Pada masa awal perkembangannya, televisi menggunakan gabungan teknologi optik, mekanik, dan elektronik untuk merekam, menampilkan, dan men...

Pada masa awal perkembangannya, televisi menggunakan gabungan teknologi optik, mekanik, dan elektronik untuk merekam, menampilkan, dan menyiarkan gambar visual. Namun, pada akhir 1920-an, sistem pertelevisian yang hanya menggunakan teknologi optik dan elektronik saja telah dikembangkan, dimana semua sistem televisi modern menerapkan teknologi ini. Meskipun sistem mekanik akhirnya tidak lagi digunakan, pengetahuan yang didapat dari pengembangan sistem elektromekanis sangatlah penting dalam pengembangan sistem televisi elektronik penuh.
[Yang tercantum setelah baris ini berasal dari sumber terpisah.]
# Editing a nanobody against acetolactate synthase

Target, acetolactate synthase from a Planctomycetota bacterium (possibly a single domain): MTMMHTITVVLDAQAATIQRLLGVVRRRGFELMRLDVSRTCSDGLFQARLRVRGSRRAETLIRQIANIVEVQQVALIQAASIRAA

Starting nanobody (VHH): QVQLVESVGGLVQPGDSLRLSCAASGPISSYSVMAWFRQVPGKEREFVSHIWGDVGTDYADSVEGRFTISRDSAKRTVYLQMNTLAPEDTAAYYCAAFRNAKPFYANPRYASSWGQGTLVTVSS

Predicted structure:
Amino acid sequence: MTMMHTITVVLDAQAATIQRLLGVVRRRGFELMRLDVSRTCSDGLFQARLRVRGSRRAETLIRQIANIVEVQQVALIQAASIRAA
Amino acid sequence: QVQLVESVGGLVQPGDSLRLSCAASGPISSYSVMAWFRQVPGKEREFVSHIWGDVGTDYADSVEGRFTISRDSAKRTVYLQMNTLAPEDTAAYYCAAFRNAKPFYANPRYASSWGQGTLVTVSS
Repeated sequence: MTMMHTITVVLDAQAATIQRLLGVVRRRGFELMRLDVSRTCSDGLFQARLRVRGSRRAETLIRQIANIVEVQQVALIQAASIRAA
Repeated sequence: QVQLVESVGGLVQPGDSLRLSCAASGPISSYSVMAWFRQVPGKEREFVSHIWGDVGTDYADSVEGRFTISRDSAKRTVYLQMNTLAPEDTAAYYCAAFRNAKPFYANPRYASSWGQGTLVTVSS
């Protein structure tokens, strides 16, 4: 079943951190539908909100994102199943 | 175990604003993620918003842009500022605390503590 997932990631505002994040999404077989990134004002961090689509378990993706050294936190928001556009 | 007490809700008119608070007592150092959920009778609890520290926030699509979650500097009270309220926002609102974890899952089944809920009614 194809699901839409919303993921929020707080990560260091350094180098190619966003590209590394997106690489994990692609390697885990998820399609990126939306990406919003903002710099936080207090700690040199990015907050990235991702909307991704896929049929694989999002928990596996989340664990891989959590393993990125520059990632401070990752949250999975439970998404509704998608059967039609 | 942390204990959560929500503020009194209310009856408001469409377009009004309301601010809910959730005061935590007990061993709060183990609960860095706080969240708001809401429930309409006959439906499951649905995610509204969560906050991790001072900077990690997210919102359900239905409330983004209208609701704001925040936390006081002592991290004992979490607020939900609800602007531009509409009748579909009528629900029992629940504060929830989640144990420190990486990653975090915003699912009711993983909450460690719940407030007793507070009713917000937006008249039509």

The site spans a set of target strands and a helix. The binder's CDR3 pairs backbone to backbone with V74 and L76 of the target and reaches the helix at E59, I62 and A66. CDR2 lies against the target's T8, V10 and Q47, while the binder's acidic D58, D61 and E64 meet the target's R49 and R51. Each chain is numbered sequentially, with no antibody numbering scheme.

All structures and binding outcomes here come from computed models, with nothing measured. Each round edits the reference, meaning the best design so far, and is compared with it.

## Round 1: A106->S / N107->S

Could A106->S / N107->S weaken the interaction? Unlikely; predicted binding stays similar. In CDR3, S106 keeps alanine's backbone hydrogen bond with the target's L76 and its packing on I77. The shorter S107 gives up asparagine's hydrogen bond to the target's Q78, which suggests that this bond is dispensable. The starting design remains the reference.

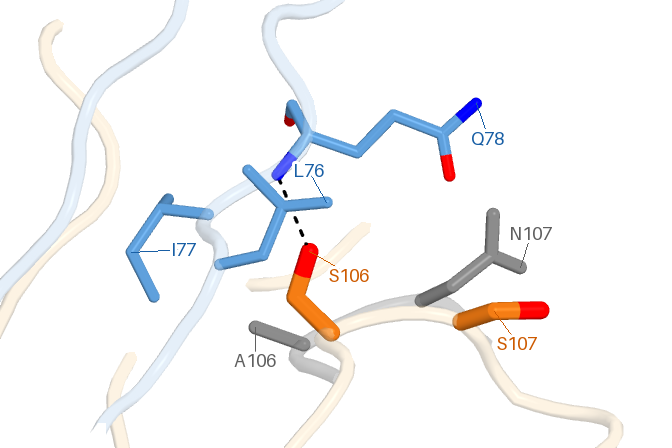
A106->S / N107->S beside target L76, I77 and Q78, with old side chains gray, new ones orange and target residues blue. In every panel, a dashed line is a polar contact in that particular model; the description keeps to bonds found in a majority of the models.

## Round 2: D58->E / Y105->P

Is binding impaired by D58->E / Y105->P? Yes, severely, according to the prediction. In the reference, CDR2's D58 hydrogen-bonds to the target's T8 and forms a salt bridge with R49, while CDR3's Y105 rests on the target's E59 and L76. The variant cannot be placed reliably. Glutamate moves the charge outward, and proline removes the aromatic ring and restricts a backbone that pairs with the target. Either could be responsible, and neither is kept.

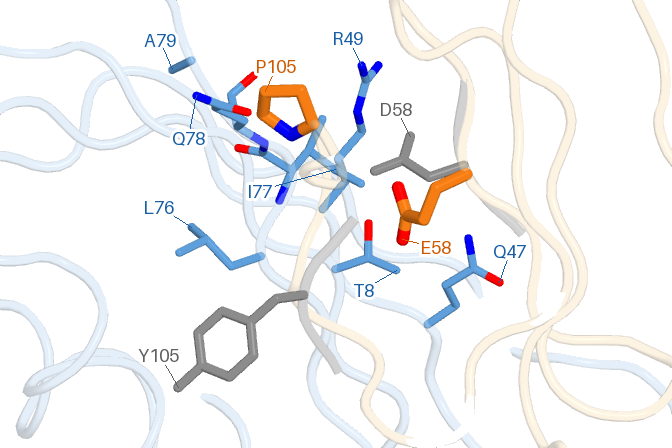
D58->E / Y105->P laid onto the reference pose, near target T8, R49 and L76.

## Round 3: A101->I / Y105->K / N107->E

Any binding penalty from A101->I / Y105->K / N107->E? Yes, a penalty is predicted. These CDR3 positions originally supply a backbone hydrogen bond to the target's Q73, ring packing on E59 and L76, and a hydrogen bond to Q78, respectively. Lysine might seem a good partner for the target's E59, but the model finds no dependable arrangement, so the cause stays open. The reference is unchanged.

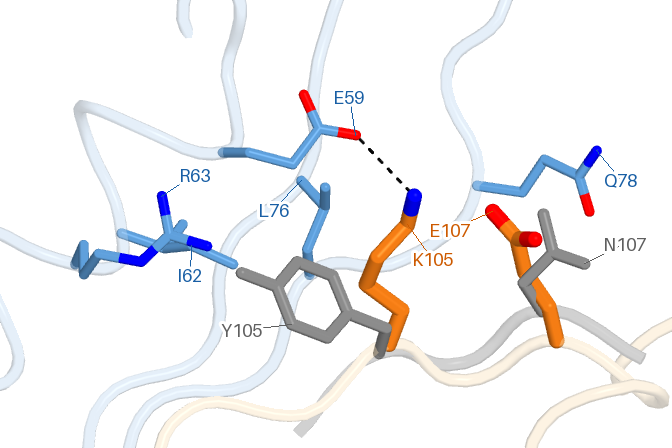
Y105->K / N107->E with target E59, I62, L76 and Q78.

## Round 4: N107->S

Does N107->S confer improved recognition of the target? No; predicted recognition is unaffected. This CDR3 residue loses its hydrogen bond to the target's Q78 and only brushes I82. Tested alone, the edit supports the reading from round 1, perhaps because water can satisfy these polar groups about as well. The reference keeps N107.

Gambar pertama yang berhasil dikirimkan secara elektrik adalah melalui mesin faksimile mekanik sederhana, (seperti pantelegraf) yang dikembangkan pada akhir abad ke-19. Konsep pengiriman gambar bergerak yang menggunakan daya listrik pertama kali diuraikan pada 1878 sebagai "teleponoskop" (konsep gabungan telepon dan gambar bergerak), tidak lama setelah penemuan telepon. Pada saat itu, para penulis fiksi ilmiah telah membayangkan bahwa suatu hari nanti cahaya juga akan dapat dikirimkan melalui medium kabel, seperti halnya suara.
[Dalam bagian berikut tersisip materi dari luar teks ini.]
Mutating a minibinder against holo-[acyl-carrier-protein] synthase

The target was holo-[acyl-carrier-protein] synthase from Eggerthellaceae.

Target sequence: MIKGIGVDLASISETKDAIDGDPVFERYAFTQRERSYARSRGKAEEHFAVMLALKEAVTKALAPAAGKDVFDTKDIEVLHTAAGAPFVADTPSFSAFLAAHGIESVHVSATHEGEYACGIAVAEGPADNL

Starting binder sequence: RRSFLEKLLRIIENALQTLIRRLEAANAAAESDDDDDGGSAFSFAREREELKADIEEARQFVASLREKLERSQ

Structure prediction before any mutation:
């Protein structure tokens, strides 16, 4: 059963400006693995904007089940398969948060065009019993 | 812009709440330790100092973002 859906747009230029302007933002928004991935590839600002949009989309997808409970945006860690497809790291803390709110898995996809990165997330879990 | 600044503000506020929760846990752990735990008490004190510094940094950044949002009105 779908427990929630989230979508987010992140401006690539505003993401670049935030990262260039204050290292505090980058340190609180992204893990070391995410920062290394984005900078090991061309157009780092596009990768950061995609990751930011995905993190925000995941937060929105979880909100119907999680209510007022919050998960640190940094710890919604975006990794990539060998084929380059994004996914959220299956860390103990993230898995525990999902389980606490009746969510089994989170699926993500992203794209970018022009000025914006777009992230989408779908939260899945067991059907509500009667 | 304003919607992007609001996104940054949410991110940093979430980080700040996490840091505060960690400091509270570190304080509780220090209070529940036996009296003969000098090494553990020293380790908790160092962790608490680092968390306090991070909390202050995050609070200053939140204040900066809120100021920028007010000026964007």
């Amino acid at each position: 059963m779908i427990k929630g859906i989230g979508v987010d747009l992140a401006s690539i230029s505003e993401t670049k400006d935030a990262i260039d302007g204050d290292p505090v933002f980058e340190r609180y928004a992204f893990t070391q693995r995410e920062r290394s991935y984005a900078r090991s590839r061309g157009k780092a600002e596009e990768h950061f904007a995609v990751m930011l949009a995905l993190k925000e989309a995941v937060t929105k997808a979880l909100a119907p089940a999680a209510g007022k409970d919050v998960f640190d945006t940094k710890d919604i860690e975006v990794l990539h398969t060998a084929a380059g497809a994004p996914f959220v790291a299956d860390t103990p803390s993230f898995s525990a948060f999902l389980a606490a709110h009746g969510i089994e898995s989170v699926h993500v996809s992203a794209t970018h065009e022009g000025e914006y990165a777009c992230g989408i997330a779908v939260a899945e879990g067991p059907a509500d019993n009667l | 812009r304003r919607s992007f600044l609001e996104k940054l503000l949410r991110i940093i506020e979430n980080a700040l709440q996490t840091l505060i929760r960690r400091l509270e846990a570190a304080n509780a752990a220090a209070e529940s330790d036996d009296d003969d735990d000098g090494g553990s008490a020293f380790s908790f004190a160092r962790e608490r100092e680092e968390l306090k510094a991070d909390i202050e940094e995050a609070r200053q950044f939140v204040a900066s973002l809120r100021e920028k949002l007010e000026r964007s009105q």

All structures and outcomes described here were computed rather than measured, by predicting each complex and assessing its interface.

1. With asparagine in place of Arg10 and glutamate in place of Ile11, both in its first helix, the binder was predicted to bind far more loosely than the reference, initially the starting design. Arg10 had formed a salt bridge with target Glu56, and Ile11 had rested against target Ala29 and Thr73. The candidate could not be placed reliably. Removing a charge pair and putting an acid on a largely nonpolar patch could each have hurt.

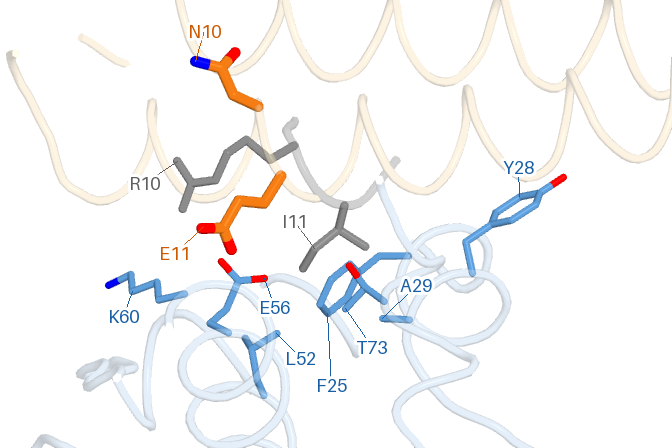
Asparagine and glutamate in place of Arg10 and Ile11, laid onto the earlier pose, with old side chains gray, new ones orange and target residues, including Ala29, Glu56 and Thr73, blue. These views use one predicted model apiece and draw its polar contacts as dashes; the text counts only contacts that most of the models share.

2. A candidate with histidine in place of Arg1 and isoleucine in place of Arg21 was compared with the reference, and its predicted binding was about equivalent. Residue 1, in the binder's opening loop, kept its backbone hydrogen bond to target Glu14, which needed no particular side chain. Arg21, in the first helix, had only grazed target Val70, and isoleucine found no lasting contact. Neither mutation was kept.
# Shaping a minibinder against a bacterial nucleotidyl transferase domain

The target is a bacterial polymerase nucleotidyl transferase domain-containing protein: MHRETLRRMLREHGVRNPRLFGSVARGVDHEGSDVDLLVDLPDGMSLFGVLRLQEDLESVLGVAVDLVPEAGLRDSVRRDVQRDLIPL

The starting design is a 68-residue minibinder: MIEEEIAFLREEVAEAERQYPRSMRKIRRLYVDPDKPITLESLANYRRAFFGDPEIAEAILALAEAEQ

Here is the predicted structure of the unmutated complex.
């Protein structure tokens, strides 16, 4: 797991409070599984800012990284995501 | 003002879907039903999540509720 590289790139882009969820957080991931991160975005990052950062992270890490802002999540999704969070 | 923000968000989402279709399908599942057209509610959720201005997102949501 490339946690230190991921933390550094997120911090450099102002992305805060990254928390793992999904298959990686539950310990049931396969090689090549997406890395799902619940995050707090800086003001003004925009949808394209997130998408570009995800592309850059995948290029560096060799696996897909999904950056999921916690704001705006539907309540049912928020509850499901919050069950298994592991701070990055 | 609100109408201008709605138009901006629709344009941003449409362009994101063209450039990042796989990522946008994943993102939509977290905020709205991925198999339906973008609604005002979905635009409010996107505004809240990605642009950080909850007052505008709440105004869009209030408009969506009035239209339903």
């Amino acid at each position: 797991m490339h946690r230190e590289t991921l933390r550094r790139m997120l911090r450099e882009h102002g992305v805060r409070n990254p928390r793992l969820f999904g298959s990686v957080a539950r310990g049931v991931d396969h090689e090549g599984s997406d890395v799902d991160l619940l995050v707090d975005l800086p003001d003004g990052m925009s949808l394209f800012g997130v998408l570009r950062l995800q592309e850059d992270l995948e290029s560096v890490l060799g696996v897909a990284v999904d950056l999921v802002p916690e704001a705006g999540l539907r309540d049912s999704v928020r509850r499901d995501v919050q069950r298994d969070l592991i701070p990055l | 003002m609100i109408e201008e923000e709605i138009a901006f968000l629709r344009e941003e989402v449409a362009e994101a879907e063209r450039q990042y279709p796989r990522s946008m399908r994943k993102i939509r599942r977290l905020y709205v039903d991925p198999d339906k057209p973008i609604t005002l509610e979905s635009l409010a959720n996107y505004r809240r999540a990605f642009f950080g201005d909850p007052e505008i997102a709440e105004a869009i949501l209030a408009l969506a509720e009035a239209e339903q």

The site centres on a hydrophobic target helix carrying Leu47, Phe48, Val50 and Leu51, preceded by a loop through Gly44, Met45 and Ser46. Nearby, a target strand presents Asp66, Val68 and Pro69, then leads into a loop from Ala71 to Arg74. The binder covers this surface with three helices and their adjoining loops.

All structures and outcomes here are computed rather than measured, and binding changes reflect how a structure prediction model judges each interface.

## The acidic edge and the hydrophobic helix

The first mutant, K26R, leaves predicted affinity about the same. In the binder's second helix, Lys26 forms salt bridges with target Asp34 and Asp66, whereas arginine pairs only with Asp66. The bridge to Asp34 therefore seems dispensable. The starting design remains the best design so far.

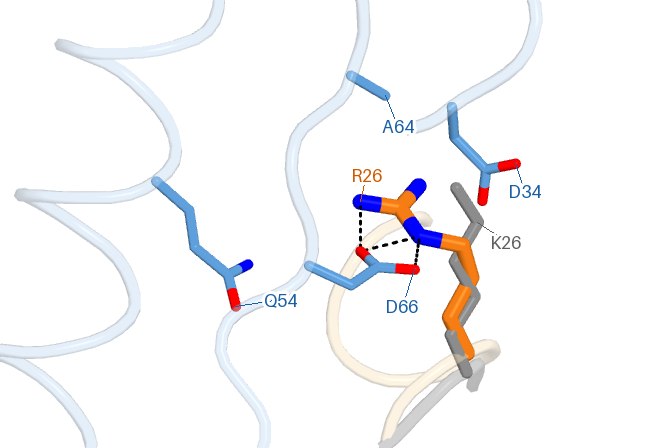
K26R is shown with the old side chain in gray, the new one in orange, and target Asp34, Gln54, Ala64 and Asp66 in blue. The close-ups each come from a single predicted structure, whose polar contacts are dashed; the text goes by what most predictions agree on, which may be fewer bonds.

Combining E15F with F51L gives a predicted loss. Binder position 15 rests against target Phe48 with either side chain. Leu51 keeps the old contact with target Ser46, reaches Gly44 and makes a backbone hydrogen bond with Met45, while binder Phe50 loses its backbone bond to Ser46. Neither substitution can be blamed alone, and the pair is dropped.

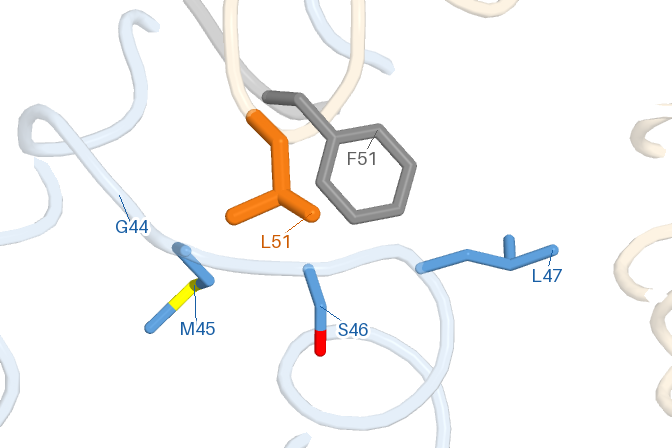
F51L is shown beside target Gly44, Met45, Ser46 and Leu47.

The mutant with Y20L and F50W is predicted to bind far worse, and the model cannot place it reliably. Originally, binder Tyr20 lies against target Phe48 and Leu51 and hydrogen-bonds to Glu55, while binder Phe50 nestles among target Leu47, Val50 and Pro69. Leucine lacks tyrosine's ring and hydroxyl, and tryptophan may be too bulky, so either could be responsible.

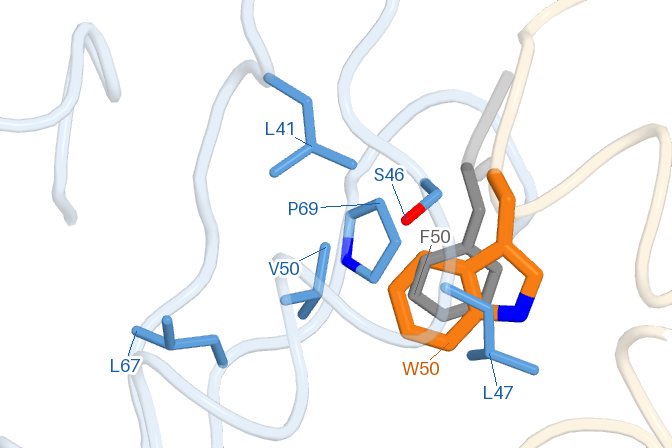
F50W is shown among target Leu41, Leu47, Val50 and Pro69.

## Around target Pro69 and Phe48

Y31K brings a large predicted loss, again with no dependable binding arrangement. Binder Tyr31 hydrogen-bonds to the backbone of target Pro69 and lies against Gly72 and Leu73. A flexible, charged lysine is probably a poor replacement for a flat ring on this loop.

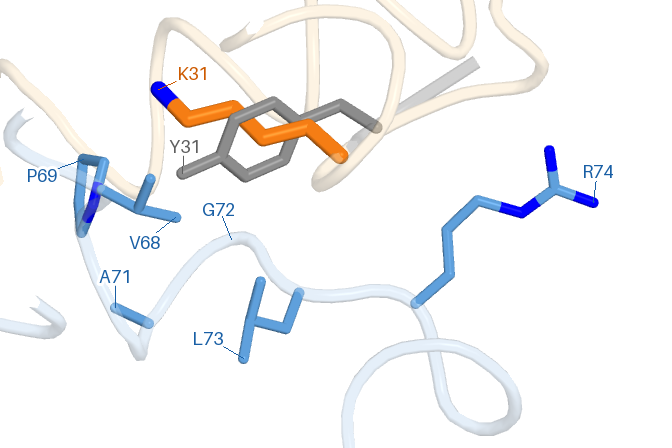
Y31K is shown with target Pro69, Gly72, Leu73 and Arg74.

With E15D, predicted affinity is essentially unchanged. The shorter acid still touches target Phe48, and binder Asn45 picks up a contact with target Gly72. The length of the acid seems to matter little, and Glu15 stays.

Ide untuk menggunakan sistem pemindaian gambar untuk mengirim gambar pertama kali dipraktikkan pada 1881 menggunakan pantelegraf, yaitu menggunakan mekanisme pemindaian pendulum. Semenjak itu, berbagai teknik pemindaian gambar telah digunakan di hampir setiap teknologi pengiriman gambar, termasuk televisi. Inilah konsep yang bernama "perasteran", yaitu proses merubah gambar visual menjadi arus gelombang listrik.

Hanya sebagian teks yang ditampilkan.